1. Administration The management of office; in this case referring to the presidential administration, which governs the country and carries out laws. 2. Alexander Hamilton He was the Secretary of Treasury under Washington. Hamilton developed a financial program that included taking on a national debt and creating a national bank. Two components of his plan were an excise tax and a tariff. He is considered the father of American banking. However, the Jeffersonian Republicans were opposed to the plan because they felt the system of taxing was too similar to the British proposals of the 1760’s. 3. Alien & Sedition Acts Legislation enacted by Federalists to reduce foreign influences and increase their power. The Alien Act created new hurdles to citizenship and was used to silence Jeffersonian Republican critics of the Federalists. The Sedition Act suppressed newspaper critics and tested the strength of the First Amendment. 4. Annapolis Convention A 1786 meeting in Annapolis, Maryland in which only five states sent delegates to fix the weaknesses of the Articles.
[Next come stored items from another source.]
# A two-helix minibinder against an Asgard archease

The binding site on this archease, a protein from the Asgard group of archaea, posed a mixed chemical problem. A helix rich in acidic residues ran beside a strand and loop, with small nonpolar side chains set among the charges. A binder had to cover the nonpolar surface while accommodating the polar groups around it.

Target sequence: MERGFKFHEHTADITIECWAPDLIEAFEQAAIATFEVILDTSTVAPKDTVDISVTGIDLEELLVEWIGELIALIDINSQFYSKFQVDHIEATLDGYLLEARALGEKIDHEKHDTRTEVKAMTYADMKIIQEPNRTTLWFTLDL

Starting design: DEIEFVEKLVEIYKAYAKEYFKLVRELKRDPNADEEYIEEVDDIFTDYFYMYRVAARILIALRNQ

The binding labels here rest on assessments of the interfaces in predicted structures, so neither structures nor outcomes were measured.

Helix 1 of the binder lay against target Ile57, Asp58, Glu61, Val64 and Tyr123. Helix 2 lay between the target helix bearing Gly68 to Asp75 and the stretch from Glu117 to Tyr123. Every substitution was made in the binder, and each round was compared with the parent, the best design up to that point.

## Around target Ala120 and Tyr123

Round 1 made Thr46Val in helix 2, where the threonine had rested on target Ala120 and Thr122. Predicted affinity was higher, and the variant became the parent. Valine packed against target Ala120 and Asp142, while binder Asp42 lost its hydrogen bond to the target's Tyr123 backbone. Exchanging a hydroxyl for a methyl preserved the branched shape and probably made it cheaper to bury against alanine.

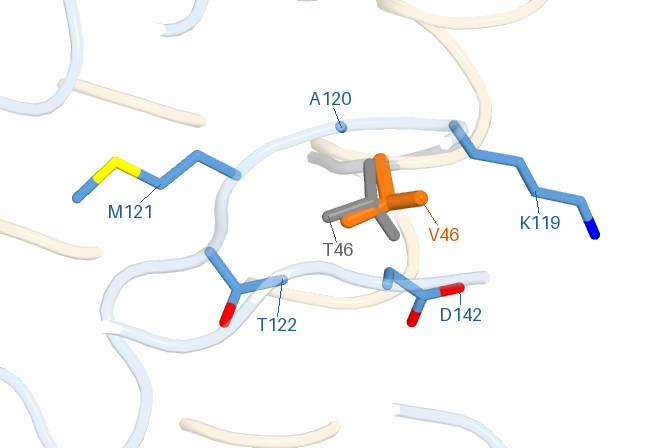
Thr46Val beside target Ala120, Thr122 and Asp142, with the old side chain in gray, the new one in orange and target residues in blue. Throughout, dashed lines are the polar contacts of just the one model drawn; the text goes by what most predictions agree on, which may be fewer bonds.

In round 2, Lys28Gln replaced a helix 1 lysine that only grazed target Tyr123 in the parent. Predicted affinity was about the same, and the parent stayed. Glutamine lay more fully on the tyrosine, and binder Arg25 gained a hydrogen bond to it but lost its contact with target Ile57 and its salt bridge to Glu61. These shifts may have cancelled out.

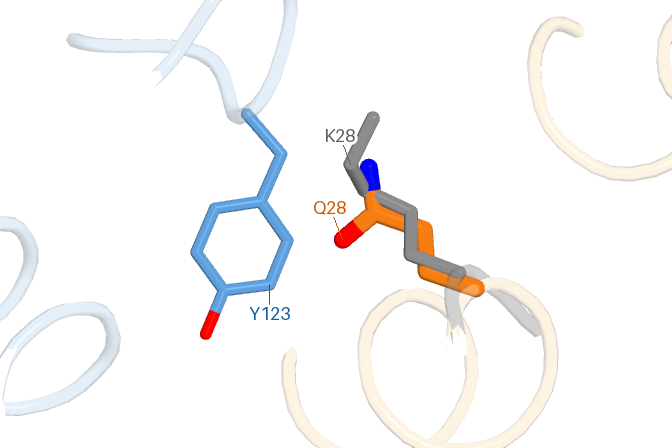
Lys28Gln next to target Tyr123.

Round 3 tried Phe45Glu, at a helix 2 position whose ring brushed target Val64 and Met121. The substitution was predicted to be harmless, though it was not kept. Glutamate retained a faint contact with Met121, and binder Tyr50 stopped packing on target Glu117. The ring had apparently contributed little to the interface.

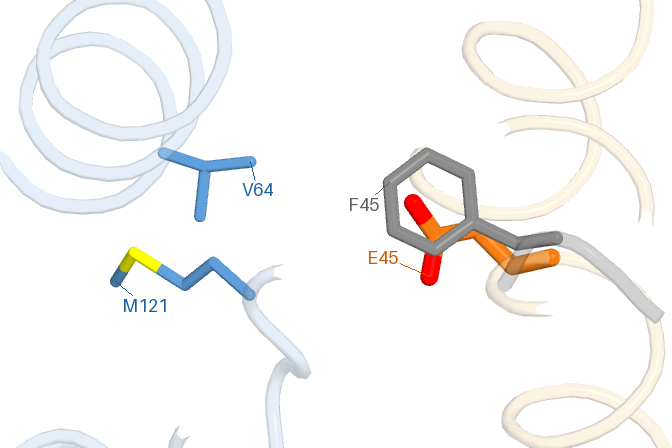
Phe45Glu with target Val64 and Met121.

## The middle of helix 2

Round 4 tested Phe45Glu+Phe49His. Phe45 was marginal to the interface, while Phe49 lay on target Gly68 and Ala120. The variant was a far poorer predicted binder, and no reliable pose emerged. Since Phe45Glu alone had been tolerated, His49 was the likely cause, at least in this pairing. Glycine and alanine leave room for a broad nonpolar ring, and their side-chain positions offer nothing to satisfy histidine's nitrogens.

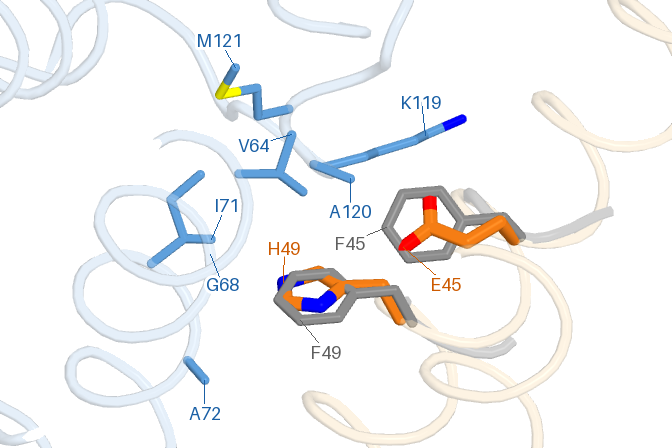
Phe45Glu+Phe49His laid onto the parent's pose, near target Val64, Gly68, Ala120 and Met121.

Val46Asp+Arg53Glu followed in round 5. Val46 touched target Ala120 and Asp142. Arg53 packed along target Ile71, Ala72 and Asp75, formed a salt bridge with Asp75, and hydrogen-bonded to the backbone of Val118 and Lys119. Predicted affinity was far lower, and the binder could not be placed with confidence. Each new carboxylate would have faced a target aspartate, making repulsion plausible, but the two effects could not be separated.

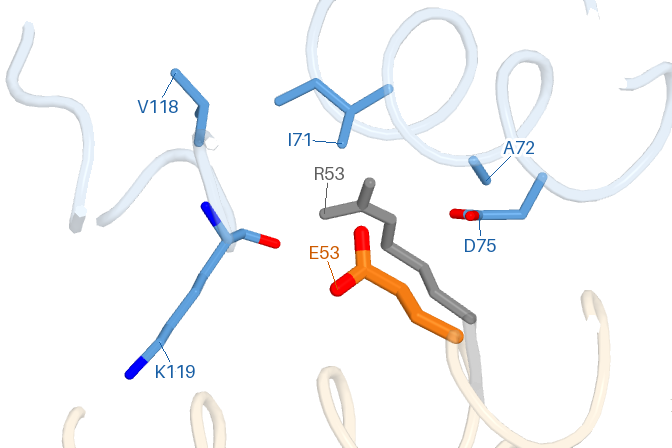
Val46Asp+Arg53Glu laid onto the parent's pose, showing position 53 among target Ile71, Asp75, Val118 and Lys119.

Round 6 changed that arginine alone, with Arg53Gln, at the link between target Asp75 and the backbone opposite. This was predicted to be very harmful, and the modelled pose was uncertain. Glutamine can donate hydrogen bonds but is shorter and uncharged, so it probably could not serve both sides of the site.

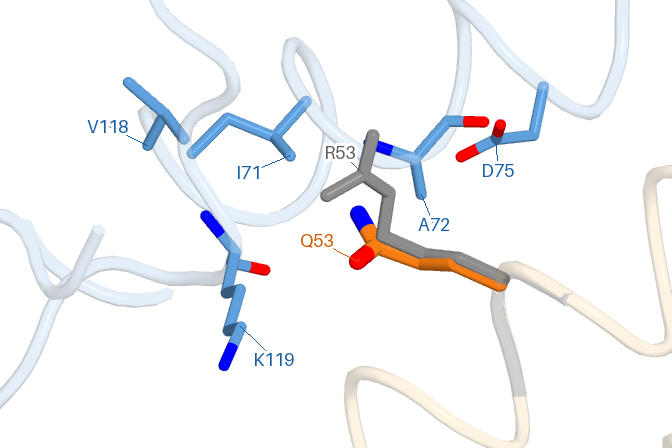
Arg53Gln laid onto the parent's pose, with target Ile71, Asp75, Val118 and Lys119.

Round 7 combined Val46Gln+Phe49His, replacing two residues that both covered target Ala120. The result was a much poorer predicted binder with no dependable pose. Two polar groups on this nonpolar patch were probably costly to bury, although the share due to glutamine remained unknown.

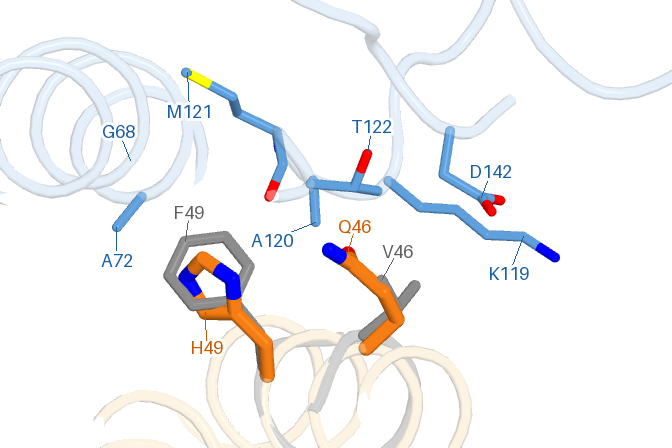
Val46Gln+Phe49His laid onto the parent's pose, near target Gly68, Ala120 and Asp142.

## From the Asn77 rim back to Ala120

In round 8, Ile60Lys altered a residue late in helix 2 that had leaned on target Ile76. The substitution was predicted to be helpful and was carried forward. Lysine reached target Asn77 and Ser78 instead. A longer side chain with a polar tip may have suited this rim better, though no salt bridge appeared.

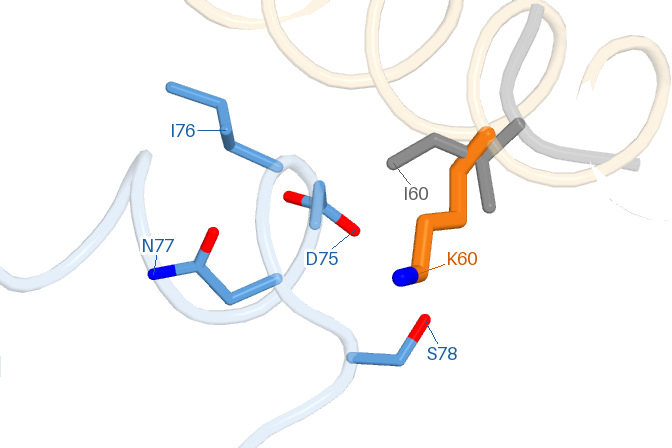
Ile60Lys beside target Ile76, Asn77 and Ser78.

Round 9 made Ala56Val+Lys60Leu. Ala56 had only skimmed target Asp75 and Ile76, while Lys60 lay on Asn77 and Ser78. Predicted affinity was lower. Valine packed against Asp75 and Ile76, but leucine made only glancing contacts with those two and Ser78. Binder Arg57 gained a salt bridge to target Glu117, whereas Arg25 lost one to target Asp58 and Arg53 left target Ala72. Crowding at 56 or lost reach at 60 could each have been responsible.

They approved a proposal written by Hamilton that recommended Congress to call a convention the next year. This later convention was known as the Philadelphia Convention. 5. Anti-Federalists Those that opposed a strong federal government and believed most of the power should be held with states’ governments. Originally they opposed ratification of the Constitution, but when it was finally ratified they believed in a strict interpretation. They supported the Bill of Rights and the main Anti-Federalists were Thomas Jefferson, Patrick Henry, and Samuel Adams. 6. Articles of Confederation First government of the United States written during the Revolutionary War. It did not have the power to tax or raise an army and didn’t have an executive branch. However, it did provide for the orderly settlement of the west. 7. Bill of Rights A set of ten amendments written by Thomas Jefferson that were ratified by 1791.
The first nine protected basic rights, while the tenth reserved to the states all powers not withheld from them or delegated to the federal government. This bill legitimized the new government in the eyes of its opponents. 8. Cabinet A group of people appointed by the president that serve as his advisory board. 9. “Citizen Genet” Edmond Genet, a French diplomatic representative, voiced his support for the new French government, defying President Washington’s Proclamation of Neutrality. Washington demanded the French government recall him and it eventually blew over. 10. Checks and Balances A system that is designed to keep one branch of government from having control over the others. It regulates this because each branch can check the powers of the other ones. 11. Constitutional Convention Took place from May 25 until September 17, 1787. The delegates met to address and reform the problems with the Articles of Confederation, but they ended up creating the Federal Constitution, a whole new government.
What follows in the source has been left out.